• _WORK REQUIRED_
The entries follow. Print each one exactly.

[Records contained in a dataset]
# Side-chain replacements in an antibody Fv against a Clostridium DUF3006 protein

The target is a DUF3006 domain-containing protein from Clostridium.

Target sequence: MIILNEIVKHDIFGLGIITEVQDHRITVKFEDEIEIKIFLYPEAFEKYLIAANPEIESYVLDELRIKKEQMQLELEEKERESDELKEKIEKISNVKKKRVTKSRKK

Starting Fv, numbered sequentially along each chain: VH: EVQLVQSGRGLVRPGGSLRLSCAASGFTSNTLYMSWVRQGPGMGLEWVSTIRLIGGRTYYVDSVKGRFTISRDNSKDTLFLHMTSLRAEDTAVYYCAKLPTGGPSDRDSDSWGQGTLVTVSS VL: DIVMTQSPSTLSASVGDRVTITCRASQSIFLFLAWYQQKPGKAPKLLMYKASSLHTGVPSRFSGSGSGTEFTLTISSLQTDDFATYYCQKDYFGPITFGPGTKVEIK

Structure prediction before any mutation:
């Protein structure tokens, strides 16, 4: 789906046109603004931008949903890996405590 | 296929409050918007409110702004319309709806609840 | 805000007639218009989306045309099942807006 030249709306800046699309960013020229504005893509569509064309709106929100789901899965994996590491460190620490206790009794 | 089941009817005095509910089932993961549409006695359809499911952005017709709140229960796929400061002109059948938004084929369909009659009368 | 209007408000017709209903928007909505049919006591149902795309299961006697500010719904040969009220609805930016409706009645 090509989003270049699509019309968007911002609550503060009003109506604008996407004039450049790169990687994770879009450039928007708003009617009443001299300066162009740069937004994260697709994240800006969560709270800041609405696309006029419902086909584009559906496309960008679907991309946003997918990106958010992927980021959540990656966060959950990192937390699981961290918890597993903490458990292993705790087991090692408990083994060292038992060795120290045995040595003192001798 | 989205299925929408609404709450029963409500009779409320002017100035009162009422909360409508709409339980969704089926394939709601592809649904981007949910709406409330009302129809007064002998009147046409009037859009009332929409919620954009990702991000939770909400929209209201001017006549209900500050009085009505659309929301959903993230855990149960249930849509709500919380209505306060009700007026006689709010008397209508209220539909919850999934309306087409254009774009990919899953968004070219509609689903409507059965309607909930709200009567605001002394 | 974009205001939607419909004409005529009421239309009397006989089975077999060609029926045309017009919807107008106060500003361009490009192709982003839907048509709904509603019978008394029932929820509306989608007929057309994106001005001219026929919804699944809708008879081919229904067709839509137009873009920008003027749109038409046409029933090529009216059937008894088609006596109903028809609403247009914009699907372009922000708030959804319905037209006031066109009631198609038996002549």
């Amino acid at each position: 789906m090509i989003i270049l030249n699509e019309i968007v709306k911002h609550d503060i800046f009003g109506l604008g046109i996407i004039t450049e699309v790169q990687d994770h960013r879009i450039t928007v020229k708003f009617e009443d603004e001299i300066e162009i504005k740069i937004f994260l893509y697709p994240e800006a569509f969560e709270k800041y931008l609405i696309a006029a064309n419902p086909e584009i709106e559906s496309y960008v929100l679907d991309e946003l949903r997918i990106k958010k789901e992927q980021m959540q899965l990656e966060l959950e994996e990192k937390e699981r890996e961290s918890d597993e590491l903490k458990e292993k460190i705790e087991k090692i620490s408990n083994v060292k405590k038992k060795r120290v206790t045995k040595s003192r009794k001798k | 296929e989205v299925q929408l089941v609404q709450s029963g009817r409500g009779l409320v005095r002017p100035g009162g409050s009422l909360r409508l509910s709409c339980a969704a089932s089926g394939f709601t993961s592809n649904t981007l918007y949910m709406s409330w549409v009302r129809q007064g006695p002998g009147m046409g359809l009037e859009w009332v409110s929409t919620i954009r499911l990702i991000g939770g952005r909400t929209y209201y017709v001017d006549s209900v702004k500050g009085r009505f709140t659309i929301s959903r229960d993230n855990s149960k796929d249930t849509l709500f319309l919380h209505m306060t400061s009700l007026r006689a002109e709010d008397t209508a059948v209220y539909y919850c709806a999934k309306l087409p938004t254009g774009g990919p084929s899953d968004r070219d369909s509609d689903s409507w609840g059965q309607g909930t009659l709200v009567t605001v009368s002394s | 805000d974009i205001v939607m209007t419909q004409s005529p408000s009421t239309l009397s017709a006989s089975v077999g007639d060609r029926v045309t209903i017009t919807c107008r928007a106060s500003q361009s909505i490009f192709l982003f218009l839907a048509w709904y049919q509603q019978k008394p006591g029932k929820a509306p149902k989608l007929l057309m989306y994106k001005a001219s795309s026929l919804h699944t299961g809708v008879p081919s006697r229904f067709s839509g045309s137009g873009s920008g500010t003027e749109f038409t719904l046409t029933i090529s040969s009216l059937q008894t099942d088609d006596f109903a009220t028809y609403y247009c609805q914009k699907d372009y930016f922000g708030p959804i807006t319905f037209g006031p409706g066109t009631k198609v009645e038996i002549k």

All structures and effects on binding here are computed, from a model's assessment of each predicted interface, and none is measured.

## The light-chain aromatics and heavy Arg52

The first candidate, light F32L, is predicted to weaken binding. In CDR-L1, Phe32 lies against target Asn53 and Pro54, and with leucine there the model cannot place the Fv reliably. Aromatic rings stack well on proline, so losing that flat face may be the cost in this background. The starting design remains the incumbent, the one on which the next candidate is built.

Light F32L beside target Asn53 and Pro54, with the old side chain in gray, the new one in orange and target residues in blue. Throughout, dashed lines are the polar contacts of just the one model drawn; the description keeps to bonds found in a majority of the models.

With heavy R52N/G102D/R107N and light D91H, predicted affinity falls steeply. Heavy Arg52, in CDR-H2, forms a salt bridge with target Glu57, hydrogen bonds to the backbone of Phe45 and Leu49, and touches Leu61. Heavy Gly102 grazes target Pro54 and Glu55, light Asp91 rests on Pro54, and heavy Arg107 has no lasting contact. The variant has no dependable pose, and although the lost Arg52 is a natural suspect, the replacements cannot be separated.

• _RESPONSE AREA_
# Side-chain replacements in an antibody Fv against a Clostridium DUF3006 protein

The target is a DUF3006 domain-containing protein from Clostridium.

Target sequence: MIILNEIVKHDIFGLGIITEVQDHRITVKFEDEIEIKIFLYPEAFEKYLIAANPEIESYVLDELRIKKEQMQLELEEKERESDELKEKIEKISNVKKKRVTKSRKK

Starting Fv, numbered sequentially along each chain: VH: EVQLVQSGRGLVRPGGSLRLSCAASGFTSNTLYMSWVRQGPGMGLEWVSTIRLIGGRTYYVDSVKGRFTISRDNSKDTLFLHMTSLRAEDTAVYYCAKLPTGGPSDRDSDSWGQGTLVTVSS VL: DIVMTQSPSTLSASVGDRVTITCRASQSIFLFLAWYQQKPGKAPKLLMYKASSLHTGVPSRFSGSGSGTEFTLTISSLQTDDFATYYCQKDYFGPITFGPGTKVEIK

Structure prediction before any mutation:
């Protein structure tokens, strides 16, 4: 789906046109603004931008949903890996405590 | 296929409050918007409110702004319309709806609840 | 805000007639218009989306045309099942807006 030249709306800046699309960013020229504005893509569509064309709106929100789901899965994996590491460190620490206790009794 | 089941009817005095509910089932993961549409006695359809499911952005017709709140229960796929400061002109059948938004084929369909009659009368 | 209007408000017709209903928007909505049919006591149902795309299961006697500010719904040969009220609805930016409706009645 090509989003270049699509019309968007911002609550503060009003109506604008996407004039450049790169990687994770879009450039928007708003009617009443001299300066162009740069937004994260697709994240800006969560709270800041609405696309006029419902086909584009559906496309960008679907991309946003997918990106958010992927980021959540990656966060959950990192937390699981961290918890597993903490458990292993705790087991090692408990083994060292038992060795120290045995040595003192001798 | 989205299925929408609404709450029963409500009779409320002017100035009162009422909360409508709409339980969704089926394939709601592809649904981007949910709406409330009302129809007064002998009147046409009037859009009332929409919620954009990702991000939770909400929209209201001017006549209900500050009085009505659309929301959903993230855990149960249930849509709500919380209505306060009700007026006689709010008397209508209220539909919850999934309306087409254009774009990919899953968004070219509609689903409507059965309607909930709200009567605001002394 | 974009205001939607419909004409005529009421239309009397006989089975077999060609029926045309017009919807107008106060500003361009490009192709982003839907048509709904509603019978008394029932929820509306989608007929057309994106001005001219026929919804699944809708008879081919229904067709839509137009873009920008003027749109038409046409029933090529009216059937008894088609006596109903028809609403247009914009699907372009922000708030959804319905037209006031066109009631198609038996002549």
């Amino acid at each position: 789906m090509i989003i270049l030249n699509e019309i968007v709306k911002h609550d503060i800046f009003g109506l604008g046109i996407i004039t450049e699309v790169q990687d994770h960013r879009i450039t928007v020229k708003f009617e009443d603004e001299i300066e162009i504005k740069i937004f994260l893509y697709p994240e800006a569509f969560e709270k800041y931008l609405i696309a006029a064309n419902p086909e584009i709106e559906s496309y960008v929100l679907d991309e946003l949903r997918i990106k958010k789901e992927q980021m959540q899965l990656e966060l959950e994996e990192k937390e699981r890996e961290s918890d597993e590491l903490k458990e292993k460190i705790e087991k090692i620490s408990n083994v060292k405590k038992k060795r120290v206790t045995k040595s003192r009794k001798k | 296929e989205v299925q929408l089941v609404q709450s029963g009817r409500g009779l409320v005095r002017p100035g009162g409050s009422l909360r409508l509910s709409c339980a969704a089932s089926g394939f709601t993961s592809n649904t981007l918007y949910m709406s409330w549409v009302r129809q007064g006695p002998g009147m046409g359809l009037e859009w009332v409110s929409t919620i954009r499911l990702i991000g939770g952005r909400t929209y209201y017709v001017d006549s209900v702004k500050g009085r009505f709140t659309i929301s959903r229960d993230n855990s149960k796929d249930t849509l709500f319309l919380h209505m306060t400061s009700l007026r006689a002109e709010d008397t209508a059948v209220y539909y919850c709806a999934k309306l087409p938004t254009g774009g990919p084929s899953d968004r070219d369909s509609d689903s409507w609840g059965q309607g909930t009659l709200v009567t605001v009368s002394s | 805000d974009i205001v939607m209007t419909q004409s005529p408000s009421t239309l009397s017709a006989s089975v077999g007639d060609r029926v045309t209903i017009t919807c107008r928007a106060s500003q361009s909505i490009f192709l982003f218009l839907a048509w709904y049919q509603q019978k008394p006591g029932k929820a509306p149902k989608l007929l057309m989306y994106k001005a001219s795309s026929l919804h699944t299961g809708v008879p081919s006697r229904f067709s839509g045309s137009g873009s920008g500010t003027e749109f038409t719904l046409t029933i090529s040969s009216l059937q008894t099942d088609d006596f109903a009220t028809y609403y247009c609805q914009k699907d372009y930016f922000g708030p959804i807006t319905f037209g006031p409706g066109t009631k198609v009645e038996i002549k």

All structures and effects on binding here are computed, from a model's assessment of each predicted interface, and none is measured.

## The light-chain aromatics and heavy Arg52

The first candidate, light F32L, is predicted to weaken binding. In CDR-L1, Phe32 lies against target Asn53 and Pro54, and with leucine there the model cannot place the Fv reliably. Aromatic rings stack well on proline, so losing that flat face may be the cost in this background. The starting design remains the incumbent, the one on which the next candidate is built.

Light F32L beside target Asn53 and Pro54, with the old side chain in gray, the new one in orange and target residues in blue. Throughout, dashed lines are the polar contacts of just the one model drawn; the description keeps to bonds found in a majority of the models.

With heavy R52N/G102D/R107N and light D91H, predicted affinity falls steeply. Heavy Arg52, in CDR-H2, forms a salt bridge with target Glu57, hydrogen bonds to the backbone of Phe45 and Leu49, and touches Leu61. Heavy Gly102 grazes target Pro54 and Glu55, light Asp91 rests on Pro54, and heavy Arg107 has no lasting contact. The variant has no dependable pose, and although the lost Arg52 is a natural suspect, the replacements cannot be separated.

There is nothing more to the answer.